На этом тема была исчерпана.

Авигею я не видел. Она проводила время со Старой Брурией, в тех комнатах, куда допускались только женщины, но из Каны ей пришли три письма от Рувима бар Даниэля бар Хананеля, и она читала их вслух всему семейству и сама писала ответы, полные нежных и радостных чувств. Я относил ее письма в Кану.

Что до Рувима, то он появлялся в нашей деревне при каждом удобном случае, чтобы обсудить с Иасоном то или иное место Закона, но главным образом для того, чтобы бродить под нашим домом в тщетной надежде хотя бы мельком увидеть свою невесту, чего так ни разу и не случилось.

Что до Шемайи, о его позоре было забыто. Самый богатый человек в Назарете, он добился того, о чем бедняк мог только мечтать, чего никогда не достиг бы никто другой. И сделано это было стремительно и бесповоротно.

Первый раз мы услышали о Шемайе через неделю, когда он зашвырнул в наш двор все до единой вещи, когда-либо принадлежавшие его дочери.

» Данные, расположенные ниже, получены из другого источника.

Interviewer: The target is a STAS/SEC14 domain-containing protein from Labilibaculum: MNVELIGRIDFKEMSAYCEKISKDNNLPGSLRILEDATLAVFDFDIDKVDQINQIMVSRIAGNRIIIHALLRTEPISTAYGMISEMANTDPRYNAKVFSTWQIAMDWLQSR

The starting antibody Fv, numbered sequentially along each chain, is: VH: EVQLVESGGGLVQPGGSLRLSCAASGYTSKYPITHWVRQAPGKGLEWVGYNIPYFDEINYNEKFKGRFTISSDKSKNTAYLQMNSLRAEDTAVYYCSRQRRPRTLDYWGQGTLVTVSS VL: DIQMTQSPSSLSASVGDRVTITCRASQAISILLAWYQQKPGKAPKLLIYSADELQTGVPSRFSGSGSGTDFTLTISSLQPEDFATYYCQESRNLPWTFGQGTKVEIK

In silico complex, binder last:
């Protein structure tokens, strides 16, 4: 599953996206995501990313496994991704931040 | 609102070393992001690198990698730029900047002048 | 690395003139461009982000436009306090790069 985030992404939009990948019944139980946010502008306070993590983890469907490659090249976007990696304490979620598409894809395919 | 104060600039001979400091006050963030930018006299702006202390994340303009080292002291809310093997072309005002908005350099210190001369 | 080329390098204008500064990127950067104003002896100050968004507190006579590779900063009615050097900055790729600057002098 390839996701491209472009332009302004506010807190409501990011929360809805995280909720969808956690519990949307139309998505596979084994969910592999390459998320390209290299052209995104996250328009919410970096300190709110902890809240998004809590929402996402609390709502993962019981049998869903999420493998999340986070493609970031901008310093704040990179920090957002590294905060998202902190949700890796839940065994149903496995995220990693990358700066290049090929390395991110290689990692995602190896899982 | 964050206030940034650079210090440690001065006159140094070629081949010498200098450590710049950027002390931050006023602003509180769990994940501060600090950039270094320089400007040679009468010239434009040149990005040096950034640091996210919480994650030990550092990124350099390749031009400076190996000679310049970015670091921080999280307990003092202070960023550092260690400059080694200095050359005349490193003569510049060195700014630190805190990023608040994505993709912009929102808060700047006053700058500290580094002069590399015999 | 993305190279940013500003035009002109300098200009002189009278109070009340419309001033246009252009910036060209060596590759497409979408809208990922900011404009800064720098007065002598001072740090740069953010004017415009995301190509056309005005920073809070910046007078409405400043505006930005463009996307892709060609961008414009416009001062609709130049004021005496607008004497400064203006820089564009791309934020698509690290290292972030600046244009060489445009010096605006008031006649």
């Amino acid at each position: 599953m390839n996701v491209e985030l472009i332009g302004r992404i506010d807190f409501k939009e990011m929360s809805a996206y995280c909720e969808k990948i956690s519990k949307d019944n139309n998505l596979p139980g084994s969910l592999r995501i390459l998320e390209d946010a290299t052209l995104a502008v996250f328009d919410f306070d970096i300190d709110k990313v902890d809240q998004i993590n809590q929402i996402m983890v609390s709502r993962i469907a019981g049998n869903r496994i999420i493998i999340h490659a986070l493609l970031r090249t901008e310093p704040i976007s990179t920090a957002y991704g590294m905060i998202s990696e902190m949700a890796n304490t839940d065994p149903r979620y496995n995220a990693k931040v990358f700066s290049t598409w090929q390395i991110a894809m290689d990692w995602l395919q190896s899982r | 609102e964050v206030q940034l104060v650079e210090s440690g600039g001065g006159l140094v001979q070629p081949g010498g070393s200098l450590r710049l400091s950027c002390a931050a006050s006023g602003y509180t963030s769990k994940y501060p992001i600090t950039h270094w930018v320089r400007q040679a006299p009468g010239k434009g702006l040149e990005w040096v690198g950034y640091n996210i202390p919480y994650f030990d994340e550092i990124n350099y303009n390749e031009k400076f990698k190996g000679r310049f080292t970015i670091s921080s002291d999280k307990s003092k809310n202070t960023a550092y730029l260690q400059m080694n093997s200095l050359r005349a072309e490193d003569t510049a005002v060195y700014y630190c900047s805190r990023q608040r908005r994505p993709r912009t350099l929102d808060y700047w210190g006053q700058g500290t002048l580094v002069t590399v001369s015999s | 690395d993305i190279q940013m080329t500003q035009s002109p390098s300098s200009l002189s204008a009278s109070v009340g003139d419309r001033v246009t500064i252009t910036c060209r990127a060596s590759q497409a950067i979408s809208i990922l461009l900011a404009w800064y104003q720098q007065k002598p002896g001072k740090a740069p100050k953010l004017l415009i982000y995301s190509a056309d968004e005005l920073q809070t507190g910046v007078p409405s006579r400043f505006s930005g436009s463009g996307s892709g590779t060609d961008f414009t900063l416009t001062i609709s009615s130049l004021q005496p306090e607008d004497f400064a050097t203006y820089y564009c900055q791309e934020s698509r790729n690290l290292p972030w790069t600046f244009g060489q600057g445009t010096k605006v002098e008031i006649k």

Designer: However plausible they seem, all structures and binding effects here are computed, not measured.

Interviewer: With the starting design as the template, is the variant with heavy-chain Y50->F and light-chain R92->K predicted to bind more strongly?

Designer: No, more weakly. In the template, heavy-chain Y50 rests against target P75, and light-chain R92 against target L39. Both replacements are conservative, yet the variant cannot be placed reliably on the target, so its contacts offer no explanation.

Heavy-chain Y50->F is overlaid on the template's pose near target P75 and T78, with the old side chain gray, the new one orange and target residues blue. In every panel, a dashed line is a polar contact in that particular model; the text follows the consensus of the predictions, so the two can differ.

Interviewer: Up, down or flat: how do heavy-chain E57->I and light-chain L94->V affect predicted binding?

Все ценное было уложено в кожаные сундуки и нисколько не пострадало от того, что перелетело через изгородь, словно ядра, которыми осыпают осажденный город.

Что до меня, то я был измучен.

Я устал так, будто семь дней без передышки поднимался по отвесной скале. Я не мог пойти в рощу, чтобы поспать. Роща была осквернена моим собственным проступком: я больше не смогу ощутить умиротворение, не вспоминая опять и опять угрюмые взгляды и насмешливые слова. Роща была для меня потеряна.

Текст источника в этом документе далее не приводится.